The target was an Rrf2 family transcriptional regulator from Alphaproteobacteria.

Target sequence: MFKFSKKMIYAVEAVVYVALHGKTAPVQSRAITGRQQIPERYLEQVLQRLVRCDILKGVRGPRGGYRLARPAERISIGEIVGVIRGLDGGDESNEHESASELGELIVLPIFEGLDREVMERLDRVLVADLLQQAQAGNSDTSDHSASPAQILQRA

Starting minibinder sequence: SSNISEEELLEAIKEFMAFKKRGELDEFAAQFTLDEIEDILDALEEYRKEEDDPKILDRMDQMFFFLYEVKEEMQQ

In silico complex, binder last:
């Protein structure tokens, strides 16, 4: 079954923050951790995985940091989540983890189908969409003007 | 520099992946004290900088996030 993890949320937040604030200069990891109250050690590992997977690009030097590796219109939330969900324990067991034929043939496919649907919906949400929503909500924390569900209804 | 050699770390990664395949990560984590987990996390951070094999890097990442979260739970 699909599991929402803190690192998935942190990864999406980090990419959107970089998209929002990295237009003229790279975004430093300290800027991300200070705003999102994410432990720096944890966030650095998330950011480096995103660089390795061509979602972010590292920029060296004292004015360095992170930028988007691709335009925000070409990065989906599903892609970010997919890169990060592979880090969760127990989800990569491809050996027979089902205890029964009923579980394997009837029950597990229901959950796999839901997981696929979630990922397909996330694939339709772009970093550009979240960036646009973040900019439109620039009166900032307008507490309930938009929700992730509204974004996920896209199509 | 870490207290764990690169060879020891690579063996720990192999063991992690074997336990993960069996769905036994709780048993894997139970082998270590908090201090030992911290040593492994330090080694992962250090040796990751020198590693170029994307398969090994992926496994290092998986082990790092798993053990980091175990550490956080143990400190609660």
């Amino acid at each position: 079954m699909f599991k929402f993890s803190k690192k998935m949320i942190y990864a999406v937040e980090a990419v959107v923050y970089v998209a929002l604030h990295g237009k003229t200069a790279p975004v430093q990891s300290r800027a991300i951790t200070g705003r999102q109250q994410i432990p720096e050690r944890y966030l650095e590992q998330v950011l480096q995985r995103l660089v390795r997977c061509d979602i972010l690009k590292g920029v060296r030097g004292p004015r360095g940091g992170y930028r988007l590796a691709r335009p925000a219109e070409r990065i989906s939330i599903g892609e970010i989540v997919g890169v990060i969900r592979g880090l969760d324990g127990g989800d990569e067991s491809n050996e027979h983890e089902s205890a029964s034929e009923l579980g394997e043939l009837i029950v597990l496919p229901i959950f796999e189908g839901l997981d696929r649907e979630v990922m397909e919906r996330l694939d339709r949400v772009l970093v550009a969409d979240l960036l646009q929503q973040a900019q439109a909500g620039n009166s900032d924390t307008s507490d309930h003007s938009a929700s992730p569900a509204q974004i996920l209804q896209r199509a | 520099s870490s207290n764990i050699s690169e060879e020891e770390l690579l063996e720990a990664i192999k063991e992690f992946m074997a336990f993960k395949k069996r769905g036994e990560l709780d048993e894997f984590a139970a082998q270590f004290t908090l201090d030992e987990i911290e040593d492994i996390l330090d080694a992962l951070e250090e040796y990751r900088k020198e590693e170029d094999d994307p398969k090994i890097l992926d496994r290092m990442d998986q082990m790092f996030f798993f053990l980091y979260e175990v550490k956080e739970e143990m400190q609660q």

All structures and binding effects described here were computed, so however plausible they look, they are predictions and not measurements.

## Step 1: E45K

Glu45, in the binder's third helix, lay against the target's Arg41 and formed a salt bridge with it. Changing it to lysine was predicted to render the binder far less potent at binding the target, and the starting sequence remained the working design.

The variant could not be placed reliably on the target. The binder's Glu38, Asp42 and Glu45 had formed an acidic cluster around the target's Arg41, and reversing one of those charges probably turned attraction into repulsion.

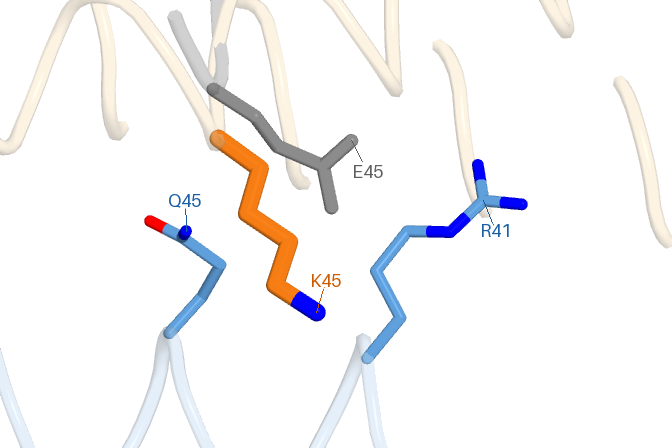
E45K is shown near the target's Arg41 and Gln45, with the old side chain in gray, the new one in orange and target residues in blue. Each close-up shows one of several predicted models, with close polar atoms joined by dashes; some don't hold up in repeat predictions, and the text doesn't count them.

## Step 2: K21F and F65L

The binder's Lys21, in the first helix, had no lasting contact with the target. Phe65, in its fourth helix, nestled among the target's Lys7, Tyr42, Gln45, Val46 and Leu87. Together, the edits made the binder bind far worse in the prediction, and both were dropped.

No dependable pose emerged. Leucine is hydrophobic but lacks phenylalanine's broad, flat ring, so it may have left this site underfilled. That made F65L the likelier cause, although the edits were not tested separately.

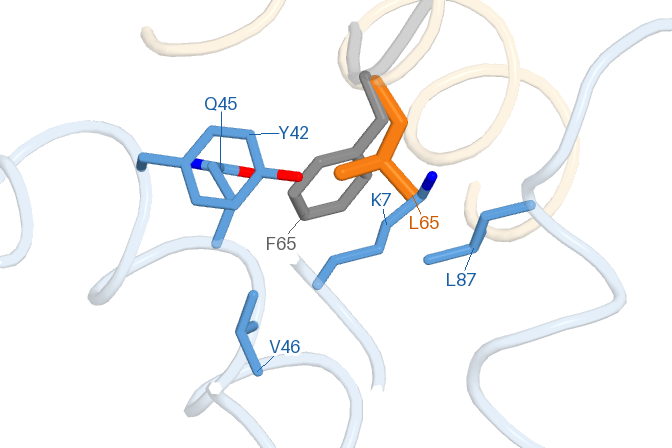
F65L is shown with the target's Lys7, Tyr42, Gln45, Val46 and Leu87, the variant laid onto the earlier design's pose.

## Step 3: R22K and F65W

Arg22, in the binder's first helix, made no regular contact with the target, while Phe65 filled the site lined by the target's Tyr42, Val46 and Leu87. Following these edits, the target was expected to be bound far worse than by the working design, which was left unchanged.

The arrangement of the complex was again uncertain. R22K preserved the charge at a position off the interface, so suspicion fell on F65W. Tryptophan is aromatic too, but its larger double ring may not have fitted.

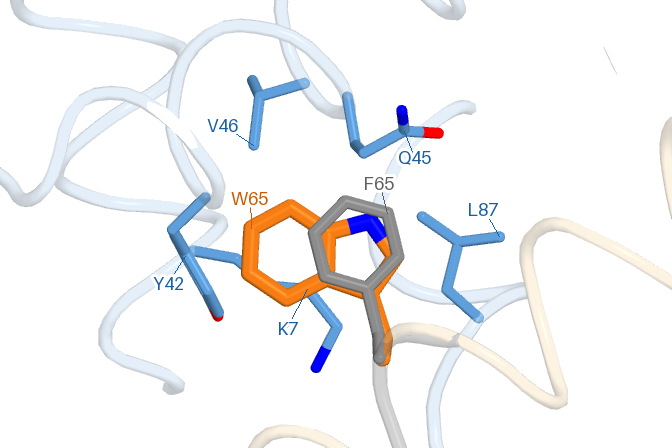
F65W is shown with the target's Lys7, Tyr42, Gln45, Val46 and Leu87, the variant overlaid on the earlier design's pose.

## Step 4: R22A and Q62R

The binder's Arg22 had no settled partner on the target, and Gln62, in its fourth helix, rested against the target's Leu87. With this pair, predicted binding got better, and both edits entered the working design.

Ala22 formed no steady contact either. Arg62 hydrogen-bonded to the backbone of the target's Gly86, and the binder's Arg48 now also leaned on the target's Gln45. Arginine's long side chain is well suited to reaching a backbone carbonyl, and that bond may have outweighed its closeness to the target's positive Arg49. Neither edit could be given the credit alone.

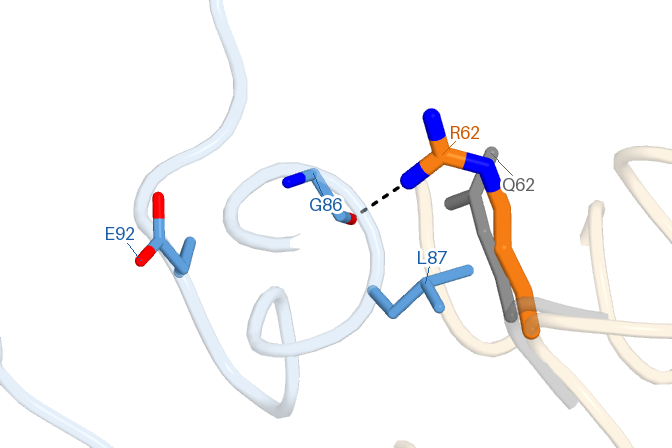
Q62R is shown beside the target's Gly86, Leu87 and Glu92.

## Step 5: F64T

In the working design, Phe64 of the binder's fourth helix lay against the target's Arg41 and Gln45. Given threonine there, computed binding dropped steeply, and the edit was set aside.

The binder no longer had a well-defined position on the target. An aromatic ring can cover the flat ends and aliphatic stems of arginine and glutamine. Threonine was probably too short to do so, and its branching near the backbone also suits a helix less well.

□ □ □ □ □

Exercise prompt →
Give back the full listing above word for word, and let no picture through.

Answer space →
The target was an Rrf2 family transcriptional regulator from Alphaproteobacteria.

Target sequence: MFKFSKKMIYAVEAVVYVALHGKTAPVQSRAITGRQQIPERYLEQVLQRLVRCDILKGVRGPRGGYRLARPAERISIGEIVGVIRGLDGGDESNEHESASELGELIVLPIFEGLDREVMERLDRVLVADLLQQAQAGNSDTSDHSASPAQILQRA

Starting minibinder sequence: SSNISEEELLEAIKEFMAFKKRGELDEFAAQFTLDEIEDILDALEEYRKEEDDPKILDRMDQMFFFLYEVKEEMQQ

In silico complex, binder last:
């Protein structure tokens, strides 16, 4: 079954923050951790995985940091989540983890189908969409003007 | 520099992946004290900088996030 993890949320937040604030200069990891109250050690590992997977690009030097590796219109939330969900324990067991034929043939496919649907919906949400929503909500924390569900209804 | 050699770390990664395949990560984590987990996390951070094999890097990442979260739970 699909599991929402803190690192998935942190990864999406980090990419959107970089998209929002990295237009003229790279975004430093300290800027991300200070705003999102994410432990720096944890966030650095998330950011480096995103660089390795061509979602972010590292920029060296004292004015360095992170930028988007691709335009925000070409990065989906599903892609970010997919890169990060592979880090969760127990989800990569491809050996027979089902205890029964009923579980394997009837029950597990229901959950796999839901997981696929979630990922397909996330694939339709772009970093550009979240960036646009973040900019439109620039009166900032307008507490309930938009929700992730509204974004996920896209199509 | 870490207290764990690169060879020891690579063996720990192999063991992690074997336990993960069996769905036994709780048993894997139970082998270590908090201090030992911290040593492994330090080694992962250090040796990751020198590693170029994307398969090994992926496994290092998986082990790092798993053990980091175990550490956080143990400190609660």
């Amino acid at each position: 079954m699909f599991k929402f993890s803190k690192k998935m949320i942190y990864a999406v937040e980090a990419v959107v923050y970089v998209a929002l604030h990295g237009k003229t200069a790279p975004v430093q990891s300290r800027a991300i951790t200070g705003r999102q109250q994410i432990p720096e050690r944890y966030l650095e590992q998330v950011l480096q995985r995103l660089v390795r997977c061509d979602i972010l690009k590292g920029v060296r030097g004292p004015r360095g940091g992170y930028r988007l590796a691709r335009p925000a219109e070409r990065i989906s939330i599903g892609e970010i989540v997919g890169v990060i969900r592979g880090l969760d324990g127990g989800d990569e067991s491809n050996e027979h983890e089902s205890a029964s034929e009923l579980g394997e043939l009837i029950v597990l496919p229901i959950f796999e189908g839901l997981d696929r649907e979630v990922m397909e919906r996330l694939d339709r949400v772009l970093v550009a969409d979240l960036l646009q929503q973040a900019q439109a909500g620039n009166s900032d924390t307008s507490d309930h003007s938009a929700s992730p569900a509204q974004i996920l209804q896209r199509a | 520099s870490s207290n764990i050699s690169e060879e020891e770390l690579l063996e720990a990664i192999k063991e992690f992946m074997a336990f993960k395949k069996r769905g036994e990560l709780d048993e894997f984590a139970a082998q270590f004290t908090l201090d030992e987990i911290e040593d492994i996390l330090d080694a992962l951070e250090e040796y990751r900088k020198e590693e170029d094999d994307p398969k090994i890097l992926d496994r290092m990442d998986q082990m790092f996030f798993f053990l980091y979260e175990v550490k956080e739970e143990m400190q609660q």

All structures and binding effects described here were computed, so however plausible they look, they are predictions and not measurements.

## Step 1: E45K

Glu45, in the binder's third helix, lay against the target's Arg41 and formed a salt bridge with it. Changing it to lysine was predicted to render the binder far less potent at binding the target, and the starting sequence remained the working design.

The variant could not be placed reliably on the target. The binder's Glu38, Asp42 and Glu45 had formed an acidic cluster around the target's Arg41, and reversing one of those charges probably turned attraction into repulsion.

E45K is shown near the target's Arg41 and Gln45, with the old side chain in gray, the new one in orange and target residues in blue. Each close-up shows one of several predicted models, with close polar atoms joined by dashes; some don't hold up in repeat predictions, and the text doesn't count them.

## Step 2: K21F and F65L

The binder's Lys21, in the first helix, had no lasting contact with the target. Phe65, in its fourth helix, nestled among the target's Lys7, Tyr42, Gln45, Val46 and Leu87. Together, the edits made the binder bind far worse in the prediction, and both were dropped.

No dependable pose emerged. Leucine is hydrophobic but lacks phenylalanine's broad, flat ring, so it may have left this site underfilled. That made F65L the likelier cause, although the edits were not tested separately.

F65L is shown with the target's Lys7, Tyr42, Gln45, Val46 and Leu87, the variant laid onto the earlier design's pose.

## Step 3: R22K and F65W

Arg22, in the binder's first helix, made no regular contact with the target, while Phe65 filled the site lined by the target's Tyr42, Val46 and Leu87. Following these edits, the target was expected to be bound far worse than by the working design, which was left unchanged.

The arrangement of the complex was again uncertain. R22K preserved the charge at a position off the interface, so suspicion fell on F65W. Tryptophan is aromatic too, but its larger double ring may not have fitted.

F65W is shown with the target's Lys7, Tyr42, Gln45, Val46 and Leu87, the variant overlaid on the earlier design's pose.

## Step 4: R22A and Q62R

The binder's Arg22 had no settled partner on the target, and Gln62, in its fourth helix, rested against the target's Leu87. With this pair, predicted binding got better, and both edits entered the working design.

Ala22 formed no steady contact either. Arg62 hydrogen-bonded to the backbone of the target's Gly86, and the binder's Arg48 now also leaned on the target's Gln45. Arginine's long side chain is well suited to reaching a backbone carbonyl, and that bond may have outweighed its closeness to the target's positive Arg49. Neither edit could be given the credit alone.

Q62R is shown beside the target's Gly86, Leu87 and Glu92.

## Step 5: F64T

In the working design, Phe64 of the binder's fourth helix lay against the target's Arg41 and Gln45. Given threonine there, computed binding dropped steeply, and the edit was set aside.

The binder no longer had a well-defined position on the target. An aromatic ring can cover the flat ends and aliphatic stems of arginine and glutamine. Threonine was probably too short to do so, and its branching near the backbone also suits a helix less well.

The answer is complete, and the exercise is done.